En 1945 l'image de l'Intellectuel progressiste s'impose. La frange la plus "conservatrice" fait le dos-rond souvent en louant la forme plutôt que le fond, en dissociant l'intellectuel de l'indivividu. Une partie de la Gauche a souscrit à ce discours notamment concernant Louis Ferdinand Celine. Son cas a été largement débattu et enquêté. En plus de de ses écrits antisémites son procès a évoqué des dénonciations de juifs (médecins ou écrivains) Ceci a d'autant été plus renforcé que des "témoignages" ont été accablants:
L’audition de Helmut Knochen, chef de la Sipo («police de sécurité») et du SD, par la DST en novembre 1946. Sur la base des déclarations de Knochen, la direction générale des Renseignements généraux dresse une liste de noms d’agents français de la police allemande. On trouve, parmi 45 noms, la mention suivante: «Destouches, écrivain [Céline]. Agent du SD. Réfugié au Danemark». Knochen, interrogé ensuite par la direction des Renseignements généraux, cite Céline parmi cinq «Français désireux de collaborer volontairement avec les services allemands».
"– L’audition de Hans Grimm, responsable du SD (service de renseignement allemand) de Rennes, devant le tribunal de Leipzig, fin 1949. Celui-ci déclarait, entre autres, que Céline avait effectué en 1942-1943 des missions pour la Gestapo à Saint-Malo.
– Enfin, le témoignage d’Hermann Bickler − chef des services de renseignement pour l’Europe occidentale − confirme les relations assidues de son ami Céline avec le SD: «Souvent, quand Céline passait dans les parages en pétaradant avec sa moto, il nous rendait une petite visite.» Ces «petites visites» avaient lieu avenue Foch, au siège de la police allemande.
Par ailleurs, l’ambassadeur nazi Otto Abetz, le 1er mars 1941, mentionne le nom de Céline parmi les collaborateurs français – Marcel Bucard, Louis Darquier, Jean Boissel, etc. – qu’il propose à Theodor Dannecker, chef du «Judenreferat», section des Affaires juives de la Gestapo. Il s’agit alors de créer l’«Office central juif», destiné à préparer la «solution finale», entendue à ce moment-là comme «élimination des Juifs» par la «déportation totale» et leur regroupement «dans un territoire qu’il reste à déterminer». Ce projet se concrétisera par la création, le 29 mars 1941, du Commissariat général aux questions juives, réponse de Vichy aux pressions allemandes."
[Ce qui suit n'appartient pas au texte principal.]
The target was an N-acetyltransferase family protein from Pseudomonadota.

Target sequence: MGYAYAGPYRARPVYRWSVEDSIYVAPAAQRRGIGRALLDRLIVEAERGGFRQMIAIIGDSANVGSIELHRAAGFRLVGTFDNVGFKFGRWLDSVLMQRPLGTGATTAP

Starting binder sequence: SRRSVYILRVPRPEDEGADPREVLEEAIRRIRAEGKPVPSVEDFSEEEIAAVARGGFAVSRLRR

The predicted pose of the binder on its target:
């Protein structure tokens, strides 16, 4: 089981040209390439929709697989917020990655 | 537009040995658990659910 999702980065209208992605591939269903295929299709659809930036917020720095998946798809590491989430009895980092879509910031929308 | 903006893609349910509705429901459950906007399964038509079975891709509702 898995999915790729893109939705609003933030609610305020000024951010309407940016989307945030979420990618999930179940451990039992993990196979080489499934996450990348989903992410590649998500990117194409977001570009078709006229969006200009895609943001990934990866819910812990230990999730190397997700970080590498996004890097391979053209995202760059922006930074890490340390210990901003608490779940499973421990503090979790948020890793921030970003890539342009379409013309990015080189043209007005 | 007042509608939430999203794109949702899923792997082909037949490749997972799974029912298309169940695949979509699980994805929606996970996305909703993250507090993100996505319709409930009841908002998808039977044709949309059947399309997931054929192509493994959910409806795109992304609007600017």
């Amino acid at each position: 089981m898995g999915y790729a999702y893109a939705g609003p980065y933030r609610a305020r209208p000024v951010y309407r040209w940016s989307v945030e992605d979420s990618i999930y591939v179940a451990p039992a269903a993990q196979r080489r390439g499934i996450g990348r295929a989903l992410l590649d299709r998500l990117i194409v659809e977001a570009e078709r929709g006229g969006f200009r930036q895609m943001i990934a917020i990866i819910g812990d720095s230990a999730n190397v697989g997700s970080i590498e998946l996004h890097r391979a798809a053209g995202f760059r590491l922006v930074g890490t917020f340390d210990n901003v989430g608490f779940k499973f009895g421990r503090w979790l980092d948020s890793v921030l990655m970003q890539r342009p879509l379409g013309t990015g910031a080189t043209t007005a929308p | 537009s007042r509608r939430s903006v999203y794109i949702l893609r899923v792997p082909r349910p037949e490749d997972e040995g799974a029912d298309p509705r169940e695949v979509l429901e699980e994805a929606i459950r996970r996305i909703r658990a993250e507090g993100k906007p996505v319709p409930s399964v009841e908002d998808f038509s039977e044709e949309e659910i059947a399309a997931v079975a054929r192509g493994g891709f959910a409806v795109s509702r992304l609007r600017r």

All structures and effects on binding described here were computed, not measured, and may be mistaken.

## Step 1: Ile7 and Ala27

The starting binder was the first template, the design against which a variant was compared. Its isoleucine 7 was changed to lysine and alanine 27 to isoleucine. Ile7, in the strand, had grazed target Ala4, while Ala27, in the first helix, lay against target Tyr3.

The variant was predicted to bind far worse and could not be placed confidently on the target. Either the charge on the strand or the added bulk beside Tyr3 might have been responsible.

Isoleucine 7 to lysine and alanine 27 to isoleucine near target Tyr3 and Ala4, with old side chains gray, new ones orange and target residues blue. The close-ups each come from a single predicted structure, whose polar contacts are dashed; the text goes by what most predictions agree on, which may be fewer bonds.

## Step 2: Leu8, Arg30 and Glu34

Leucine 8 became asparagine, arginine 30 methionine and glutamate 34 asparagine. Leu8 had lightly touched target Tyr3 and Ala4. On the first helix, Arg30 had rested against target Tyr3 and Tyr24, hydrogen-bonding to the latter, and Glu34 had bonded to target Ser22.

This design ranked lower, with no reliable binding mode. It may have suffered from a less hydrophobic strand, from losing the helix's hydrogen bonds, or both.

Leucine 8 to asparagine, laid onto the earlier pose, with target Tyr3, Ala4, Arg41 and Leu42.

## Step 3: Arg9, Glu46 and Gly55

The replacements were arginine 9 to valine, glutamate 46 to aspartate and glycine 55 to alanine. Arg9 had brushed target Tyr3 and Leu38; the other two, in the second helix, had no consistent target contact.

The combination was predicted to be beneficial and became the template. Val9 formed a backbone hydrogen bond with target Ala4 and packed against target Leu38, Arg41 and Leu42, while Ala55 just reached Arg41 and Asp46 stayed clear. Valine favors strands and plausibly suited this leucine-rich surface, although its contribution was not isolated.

Concrètement on lui reproche d'avoir dénoncé la judéité de 4 médecins (pour obtenir des places) ou de 2/3 écrivains (jalousie artistique?)
Plus grave on lui reprche d'avoir dénoncé un Résistant, un responsable communiste dont on évite de citer le nom, Kerzulec, et pour cause qu'il faisait aprtie du "tribunal révolutionionnaire" qui a condamné à mort l'abbé Perrot (avec Daniel Trellu et Marcel Dufriche)
Mais comment un antisémite notoirement connu était au fait des agissements du Parti Communiste à Quimper sans y être présent à ce moment?